### What is expected
Take the entries below and write them out exactly, with each picture removed.

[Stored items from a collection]

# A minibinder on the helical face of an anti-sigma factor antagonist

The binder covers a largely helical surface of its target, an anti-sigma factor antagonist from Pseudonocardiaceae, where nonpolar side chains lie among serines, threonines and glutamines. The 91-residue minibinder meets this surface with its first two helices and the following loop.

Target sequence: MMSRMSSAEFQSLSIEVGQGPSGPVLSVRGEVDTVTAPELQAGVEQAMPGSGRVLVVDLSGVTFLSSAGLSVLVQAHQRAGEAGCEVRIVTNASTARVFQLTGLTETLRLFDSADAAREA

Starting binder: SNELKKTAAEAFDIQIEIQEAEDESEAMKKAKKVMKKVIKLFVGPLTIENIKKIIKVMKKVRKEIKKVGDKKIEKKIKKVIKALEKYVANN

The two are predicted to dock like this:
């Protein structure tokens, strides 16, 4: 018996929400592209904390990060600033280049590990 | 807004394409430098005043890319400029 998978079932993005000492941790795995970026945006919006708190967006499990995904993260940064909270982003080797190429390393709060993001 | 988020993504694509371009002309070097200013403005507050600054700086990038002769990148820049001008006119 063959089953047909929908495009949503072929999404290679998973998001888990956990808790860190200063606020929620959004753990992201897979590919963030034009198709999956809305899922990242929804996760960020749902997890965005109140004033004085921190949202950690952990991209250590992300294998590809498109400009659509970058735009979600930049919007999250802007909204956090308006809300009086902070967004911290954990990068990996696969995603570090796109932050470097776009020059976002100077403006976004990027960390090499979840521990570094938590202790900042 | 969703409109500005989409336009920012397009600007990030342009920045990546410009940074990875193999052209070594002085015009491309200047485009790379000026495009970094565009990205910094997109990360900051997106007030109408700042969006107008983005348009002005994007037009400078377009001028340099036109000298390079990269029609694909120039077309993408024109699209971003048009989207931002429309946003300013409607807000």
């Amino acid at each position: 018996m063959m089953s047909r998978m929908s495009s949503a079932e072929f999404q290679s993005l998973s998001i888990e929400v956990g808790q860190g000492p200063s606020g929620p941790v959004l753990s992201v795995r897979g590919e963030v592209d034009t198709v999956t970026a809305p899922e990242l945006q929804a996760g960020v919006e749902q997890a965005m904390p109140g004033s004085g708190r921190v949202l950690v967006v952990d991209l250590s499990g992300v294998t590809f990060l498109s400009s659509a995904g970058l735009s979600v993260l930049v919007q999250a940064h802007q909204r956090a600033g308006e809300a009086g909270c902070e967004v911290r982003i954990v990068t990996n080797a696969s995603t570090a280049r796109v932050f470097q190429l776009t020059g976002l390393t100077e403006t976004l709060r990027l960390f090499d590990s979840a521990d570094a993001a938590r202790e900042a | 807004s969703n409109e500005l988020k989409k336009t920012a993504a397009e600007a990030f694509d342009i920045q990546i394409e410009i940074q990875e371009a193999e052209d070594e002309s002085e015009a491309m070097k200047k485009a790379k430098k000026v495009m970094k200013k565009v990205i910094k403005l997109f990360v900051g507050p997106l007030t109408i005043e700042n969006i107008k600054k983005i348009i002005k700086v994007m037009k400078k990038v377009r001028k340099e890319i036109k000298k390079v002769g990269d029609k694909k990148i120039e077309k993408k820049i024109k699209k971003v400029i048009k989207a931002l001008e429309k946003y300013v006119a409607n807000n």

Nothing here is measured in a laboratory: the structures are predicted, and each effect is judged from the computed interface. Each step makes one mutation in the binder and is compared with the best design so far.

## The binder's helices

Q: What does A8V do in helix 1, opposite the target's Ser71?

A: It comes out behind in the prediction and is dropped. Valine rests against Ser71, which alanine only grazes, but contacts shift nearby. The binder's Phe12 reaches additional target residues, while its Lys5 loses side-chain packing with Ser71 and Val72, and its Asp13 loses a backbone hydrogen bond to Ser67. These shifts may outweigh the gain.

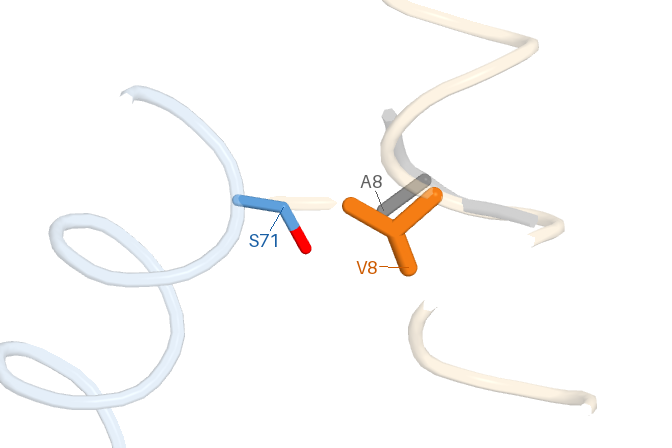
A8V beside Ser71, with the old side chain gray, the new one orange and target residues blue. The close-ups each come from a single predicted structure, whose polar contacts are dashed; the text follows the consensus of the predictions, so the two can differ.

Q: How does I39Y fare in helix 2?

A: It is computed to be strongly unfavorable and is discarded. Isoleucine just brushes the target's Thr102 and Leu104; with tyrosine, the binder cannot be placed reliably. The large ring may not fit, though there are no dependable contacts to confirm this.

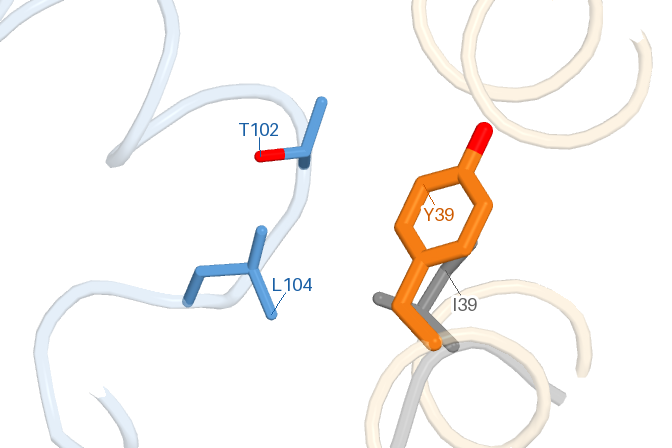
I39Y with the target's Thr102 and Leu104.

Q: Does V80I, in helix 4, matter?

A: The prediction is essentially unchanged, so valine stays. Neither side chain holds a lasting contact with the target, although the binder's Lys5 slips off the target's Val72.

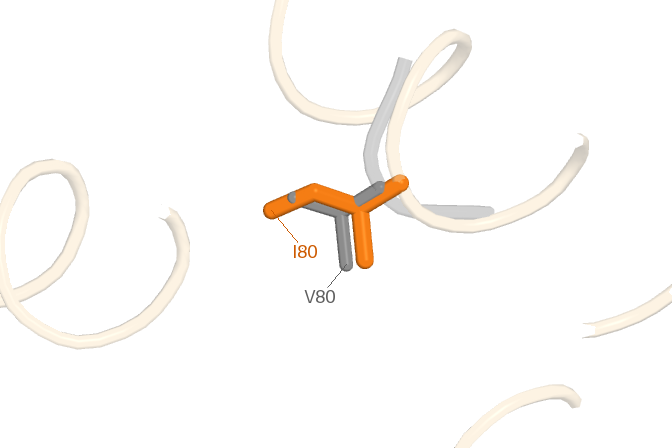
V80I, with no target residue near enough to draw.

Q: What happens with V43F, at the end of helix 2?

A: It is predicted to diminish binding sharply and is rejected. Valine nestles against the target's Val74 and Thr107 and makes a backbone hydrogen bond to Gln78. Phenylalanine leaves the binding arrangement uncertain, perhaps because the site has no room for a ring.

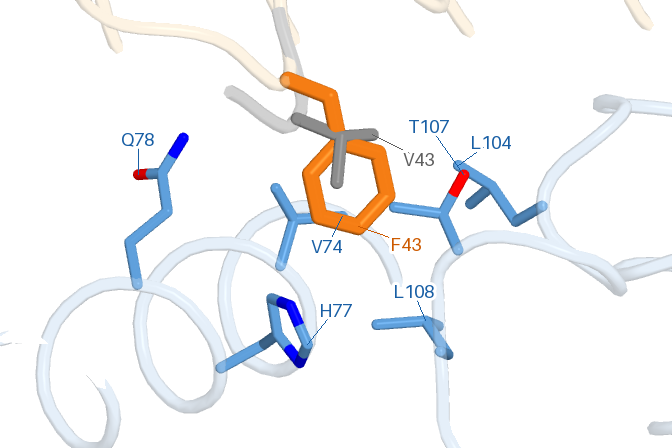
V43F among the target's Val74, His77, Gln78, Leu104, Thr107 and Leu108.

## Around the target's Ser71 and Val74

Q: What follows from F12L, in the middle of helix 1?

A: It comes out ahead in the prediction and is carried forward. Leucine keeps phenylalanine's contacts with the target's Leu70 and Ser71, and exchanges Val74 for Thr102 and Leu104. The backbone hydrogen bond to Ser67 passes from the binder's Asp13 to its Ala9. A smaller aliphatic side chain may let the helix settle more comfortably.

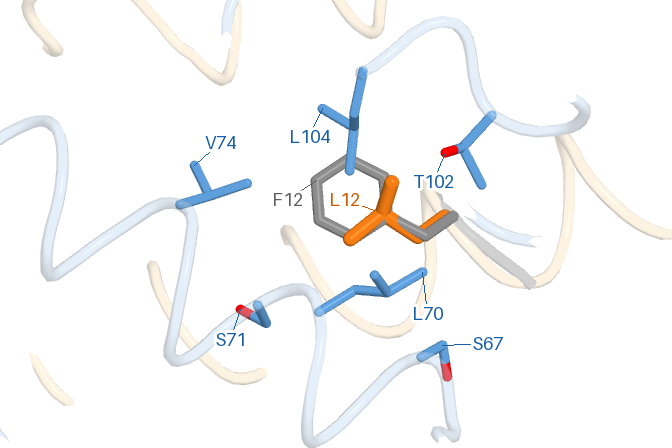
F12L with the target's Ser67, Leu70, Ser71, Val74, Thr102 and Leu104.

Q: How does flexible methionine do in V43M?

### Answer to this problem
# A minibinder on the helical face of an anti-sigma factor antagonist

The binder covers a largely helical surface of its target, an anti-sigma factor antagonist from Pseudonocardiaceae, where nonpolar side chains lie among serines, threonines and glutamines. The 91-residue minibinder meets this surface with its first two helices and the following loop.

Target sequence: MMSRMSSAEFQSLSIEVGQGPSGPVLSVRGEVDTVTAPELQAGVEQAMPGSGRVLVVDLSGVTFLSSAGLSVLVQAHQRAGEAGCEVRIVTNASTARVFQLTGLTETLRLFDSADAAREA

Starting binder: SNELKKTAAEAFDIQIEIQEAEDESEAMKKAKKVMKKVIKLFVGPLTIENIKKIIKVMKKVRKEIKKVGDKKIEKKIKKVIKALEKYVANN

The two are predicted to dock like this:
């Protein structure tokens, strides 16, 4: 018996929400592209904390990060600033280049590990 | 807004394409430098005043890319400029 998978079932993005000492941790795995970026945006919006708190967006499990995904993260940064909270982003080797190429390393709060993001 | 988020993504694509371009002309070097200013403005507050600054700086990038002769990148820049001008006119 063959089953047909929908495009949503072929999404290679998973998001888990956990808790860190200063606020929620959004753990992201897979590919963030034009198709999956809305899922990242929804996760960020749902997890965005109140004033004085921190949202950690952990991209250590992300294998590809498109400009659509970058735009979600930049919007999250802007909204956090308006809300009086902070967004911290954990990068990996696969995603570090796109932050470097776009020059976002100077403006976004990027960390090499979840521990570094938590202790900042 | 969703409109500005989409336009920012397009600007990030342009920045990546410009940074990875193999052209070594002085015009491309200047485009790379000026495009970094565009990205910094997109990360900051997106007030109408700042969006107008983005348009002005994007037009400078377009001028340099036109000298390079990269029609694909120039077309993408024109699209971003048009989207931002429309946003300013409607807000």
């Amino acid at each position: 018996m063959m089953s047909r998978m929908s495009s949503a079932e072929f999404q290679s993005l998973s998001i888990e929400v956990g808790q860190g000492p200063s606020g929620p941790v959004l753990s992201v795995r897979g590919e963030v592209d034009t198709v999956t970026a809305p899922e990242l945006q929804a996760g960020v919006e749902q997890a965005m904390p109140g004033s004085g708190r921190v949202l950690v967006v952990d991209l250590s499990g992300v294998t590809f990060l498109s400009s659509a995904g970058l735009s979600v993260l930049v919007q999250a940064h802007q909204r956090a600033g308006e809300a009086g909270c902070e967004v911290r982003i954990v990068t990996n080797a696969s995603t570090a280049r796109v932050f470097q190429l776009t020059g976002l390393t100077e403006t976004l709060r990027l960390f090499d590990s979840a521990d570094a993001a938590r202790e900042a | 807004s969703n409109e500005l988020k989409k336009t920012a993504a397009e600007a990030f694509d342009i920045q990546i394409e410009i940074q990875e371009a193999e052209d070594e002309s002085e015009a491309m070097k200047k485009a790379k430098k000026v495009m970094k200013k565009v990205i910094k403005l997109f990360v900051g507050p997106l007030t109408i005043e700042n969006i107008k600054k983005i348009i002005k700086v994007m037009k400078k990038v377009r001028k340099e890319i036109k000298k390079v002769g990269d029609k694909k990148i120039e077309k993408k820049i024109k699209k971003v400029i048009k989207a931002l001008e429309k946003y300013v006119a409607n807000n």

Nothing here is measured in a laboratory: the structures are predicted, and each effect is judged from the computed interface. Each step makes one mutation in the binder and is compared with the best design so far.

## The binder's helices

Q: What does A8V do in helix 1, opposite the target's Ser71?

A: It comes out behind in the prediction and is dropped. Valine rests against Ser71, which alanine only grazes, but contacts shift nearby. The binder's Phe12 reaches additional target residues, while its Lys5 loses side-chain packing with Ser71 and Val72, and its Asp13 loses a backbone hydrogen bond to Ser67. These shifts may outweigh the gain.

A8V beside Ser71, with the old side chain gray, the new one orange and target residues blue. The close-ups each come from a single predicted structure, whose polar contacts are dashed; the text follows the consensus of the predictions, so the two can differ.

Q: How does I39Y fare in helix 2?

A: It is computed to be strongly unfavorable and is discarded. Isoleucine just brushes the target's Thr102 and Leu104; with tyrosine, the binder cannot be placed reliably. The large ring may not fit, though there are no dependable contacts to confirm this.

I39Y with the target's Thr102 and Leu104.

Q: Does V80I, in helix 4, matter?

A: The prediction is essentially unchanged, so valine stays. Neither side chain holds a lasting contact with the target, although the binder's Lys5 slips off the target's Val72.

V80I, with no target residue near enough to draw.

Q: What happens with V43F, at the end of helix 2?

A: It is predicted to diminish binding sharply and is rejected. Valine nestles against the target's Val74 and Thr107 and makes a backbone hydrogen bond to Gln78. Phenylalanine leaves the binding arrangement uncertain, perhaps because the site has no room for a ring.

V43F among the target's Val74, His77, Gln78, Leu104, Thr107 and Leu108.

## Around the target's Ser71 and Val74

Q: What follows from F12L, in the middle of helix 1?

A: It comes out ahead in the prediction and is carried forward. Leucine keeps phenylalanine's contacts with the target's Leu70 and Ser71, and exchanges Val74 for Thr102 and Leu104. The backbone hydrogen bond to Ser67 passes from the binder's Asp13 to its Ala9. A smaller aliphatic side chain may let the helix settle more comfortably.

F12L with the target's Ser67, Leu70, Ser71, Val74, Thr102 and Leu104.

Q: How does flexible methionine do in V43M?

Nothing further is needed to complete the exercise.